<<<<

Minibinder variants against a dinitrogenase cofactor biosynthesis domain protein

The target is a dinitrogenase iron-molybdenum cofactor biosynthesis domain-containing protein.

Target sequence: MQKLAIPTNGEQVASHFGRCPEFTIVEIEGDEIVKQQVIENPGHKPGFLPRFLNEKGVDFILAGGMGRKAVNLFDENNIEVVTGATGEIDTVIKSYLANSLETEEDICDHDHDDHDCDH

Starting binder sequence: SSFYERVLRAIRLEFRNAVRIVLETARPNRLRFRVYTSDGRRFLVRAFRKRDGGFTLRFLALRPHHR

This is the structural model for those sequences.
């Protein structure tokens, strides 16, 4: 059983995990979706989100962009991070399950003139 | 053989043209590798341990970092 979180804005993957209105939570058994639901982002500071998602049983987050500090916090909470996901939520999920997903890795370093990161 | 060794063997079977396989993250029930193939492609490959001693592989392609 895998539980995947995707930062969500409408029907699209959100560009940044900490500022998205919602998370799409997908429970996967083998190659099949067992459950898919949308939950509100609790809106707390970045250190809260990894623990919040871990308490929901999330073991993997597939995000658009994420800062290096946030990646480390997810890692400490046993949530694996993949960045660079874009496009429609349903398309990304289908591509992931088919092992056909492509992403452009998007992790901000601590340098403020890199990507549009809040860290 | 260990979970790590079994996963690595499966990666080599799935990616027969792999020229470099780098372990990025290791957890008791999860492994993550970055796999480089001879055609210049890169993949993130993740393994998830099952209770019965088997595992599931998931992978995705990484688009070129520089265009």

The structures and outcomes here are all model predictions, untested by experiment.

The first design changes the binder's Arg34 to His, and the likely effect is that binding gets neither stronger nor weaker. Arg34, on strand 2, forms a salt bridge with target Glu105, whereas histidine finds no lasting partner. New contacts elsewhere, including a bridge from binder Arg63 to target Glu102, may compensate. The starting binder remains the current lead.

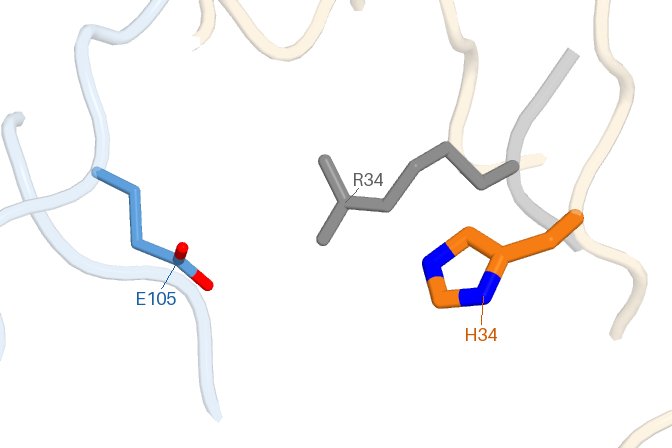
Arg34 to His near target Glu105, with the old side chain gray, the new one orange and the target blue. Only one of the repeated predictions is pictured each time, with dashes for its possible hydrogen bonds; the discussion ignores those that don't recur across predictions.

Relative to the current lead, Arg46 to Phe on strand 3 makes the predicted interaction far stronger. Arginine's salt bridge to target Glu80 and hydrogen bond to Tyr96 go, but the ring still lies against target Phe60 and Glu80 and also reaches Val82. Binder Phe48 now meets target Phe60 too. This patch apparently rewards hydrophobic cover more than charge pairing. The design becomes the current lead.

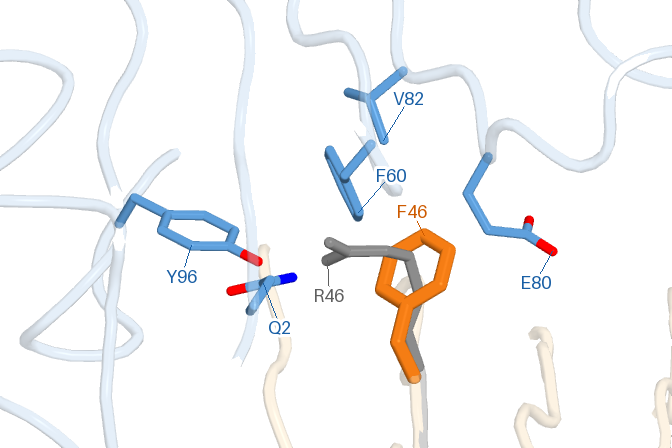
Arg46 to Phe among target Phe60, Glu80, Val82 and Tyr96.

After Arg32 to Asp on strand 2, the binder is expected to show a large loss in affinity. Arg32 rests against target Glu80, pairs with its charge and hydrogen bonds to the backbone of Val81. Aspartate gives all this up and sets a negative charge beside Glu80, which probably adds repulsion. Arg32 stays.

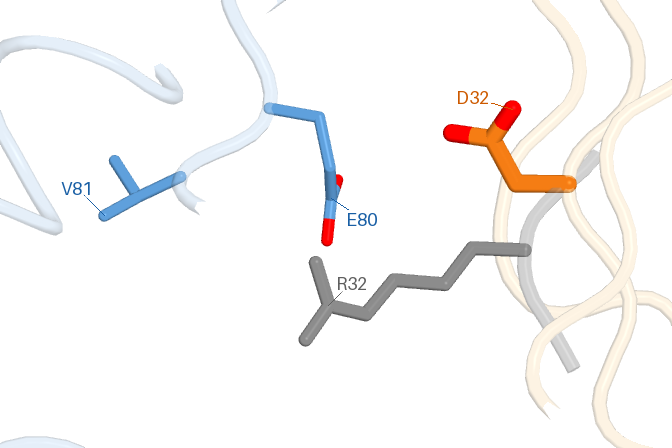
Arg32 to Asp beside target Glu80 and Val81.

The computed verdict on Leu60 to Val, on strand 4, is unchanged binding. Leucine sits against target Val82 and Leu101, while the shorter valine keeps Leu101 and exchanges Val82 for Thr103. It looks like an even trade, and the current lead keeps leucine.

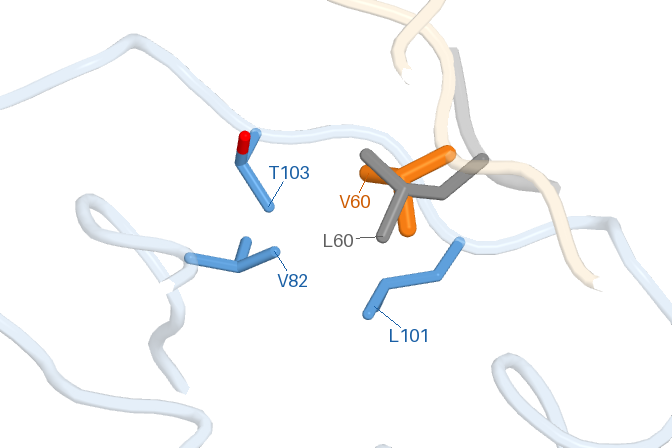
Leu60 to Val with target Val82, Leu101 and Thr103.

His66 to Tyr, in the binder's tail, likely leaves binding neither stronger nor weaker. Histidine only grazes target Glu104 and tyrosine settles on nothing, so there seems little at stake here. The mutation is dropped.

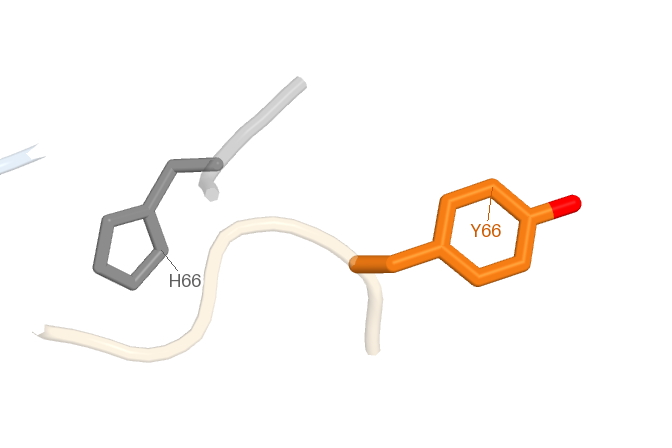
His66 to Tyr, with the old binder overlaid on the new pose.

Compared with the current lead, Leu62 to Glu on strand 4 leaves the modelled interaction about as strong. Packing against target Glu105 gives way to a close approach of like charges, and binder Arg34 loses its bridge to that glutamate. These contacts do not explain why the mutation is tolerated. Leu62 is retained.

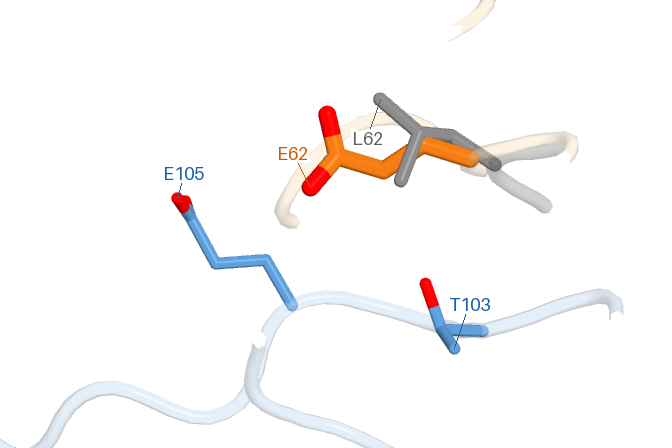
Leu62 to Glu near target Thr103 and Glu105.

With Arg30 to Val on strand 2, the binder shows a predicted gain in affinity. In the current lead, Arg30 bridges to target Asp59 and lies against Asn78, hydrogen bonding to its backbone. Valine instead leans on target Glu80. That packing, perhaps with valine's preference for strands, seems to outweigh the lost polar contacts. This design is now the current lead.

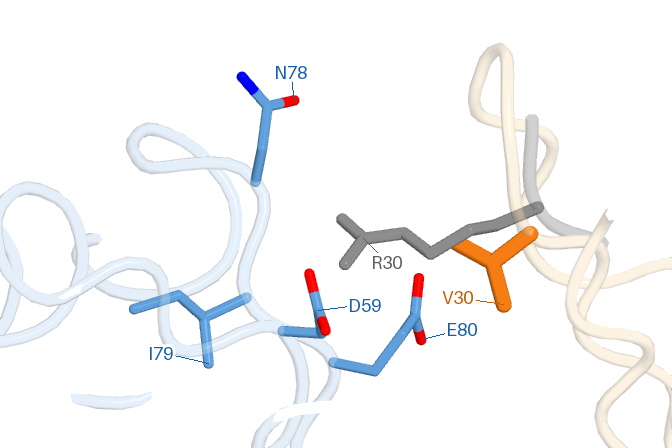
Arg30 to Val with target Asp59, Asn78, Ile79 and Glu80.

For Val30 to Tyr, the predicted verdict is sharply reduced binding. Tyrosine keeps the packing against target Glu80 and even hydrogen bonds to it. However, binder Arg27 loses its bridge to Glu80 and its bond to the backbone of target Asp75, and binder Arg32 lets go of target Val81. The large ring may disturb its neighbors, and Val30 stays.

>>>>

WORK TASK: Starting at the line containing "After Arg32 to" and stopping at the line containing "Arg30 to Val with", output every line above exactly, both ends included, with pictures omitted.

SOLUTION:
After Arg32 to Asp on strand 2, the binder is expected to show a large loss in affinity. Arg32 rests against target Glu80, pairs with its charge and hydrogen bonds to the backbone of Val81. Aspartate gives all this up and sets a negative charge beside Glu80, which probably adds repulsion. Arg32 stays.

Arg32 to Asp beside target Glu80 and Val81.

The computed verdict on Leu60 to Val, on strand 4, is unchanged binding. Leucine sits against target Val82 and Leu101, while the shorter valine keeps Leu101 and exchanges Val82 for Thr103. It looks like an even trade, and the current lead keeps leucine.

Leu60 to Val with target Val82, Leu101 and Thr103.

His66 to Tyr, in the binder's tail, likely leaves binding neither stronger nor weaker. Histidine only grazes target Glu104 and tyrosine settles on nothing, so there seems little at stake here. The mutation is dropped.

His66 to Tyr, with the old binder overlaid on the new pose.

Compared with the current lead, Leu62 to Glu on strand 4 leaves the modelled interaction about as strong. Packing against target Glu105 gives way to a close approach of like charges, and binder Arg34 loses its bridge to that glutamate. These contacts do not explain why the mutation is tolerated. Leu62 is retained.

Leu62 to Glu near target Thr103 and Glu105.

With Arg30 to Val on strand 2, the binder shows a predicted gain in affinity. In the current lead, Arg30 bridges to target Asp59 and lies against Asn78, hydrogen bonding to its backbone. Valine instead leans on target Glu80. That packing, perhaps with valine's preference for strands, seems to outweigh the lost polar contacts. This design is now the current lead.

Arg30 to Val with target Asp59, Asn78, Ile79 and Glu80.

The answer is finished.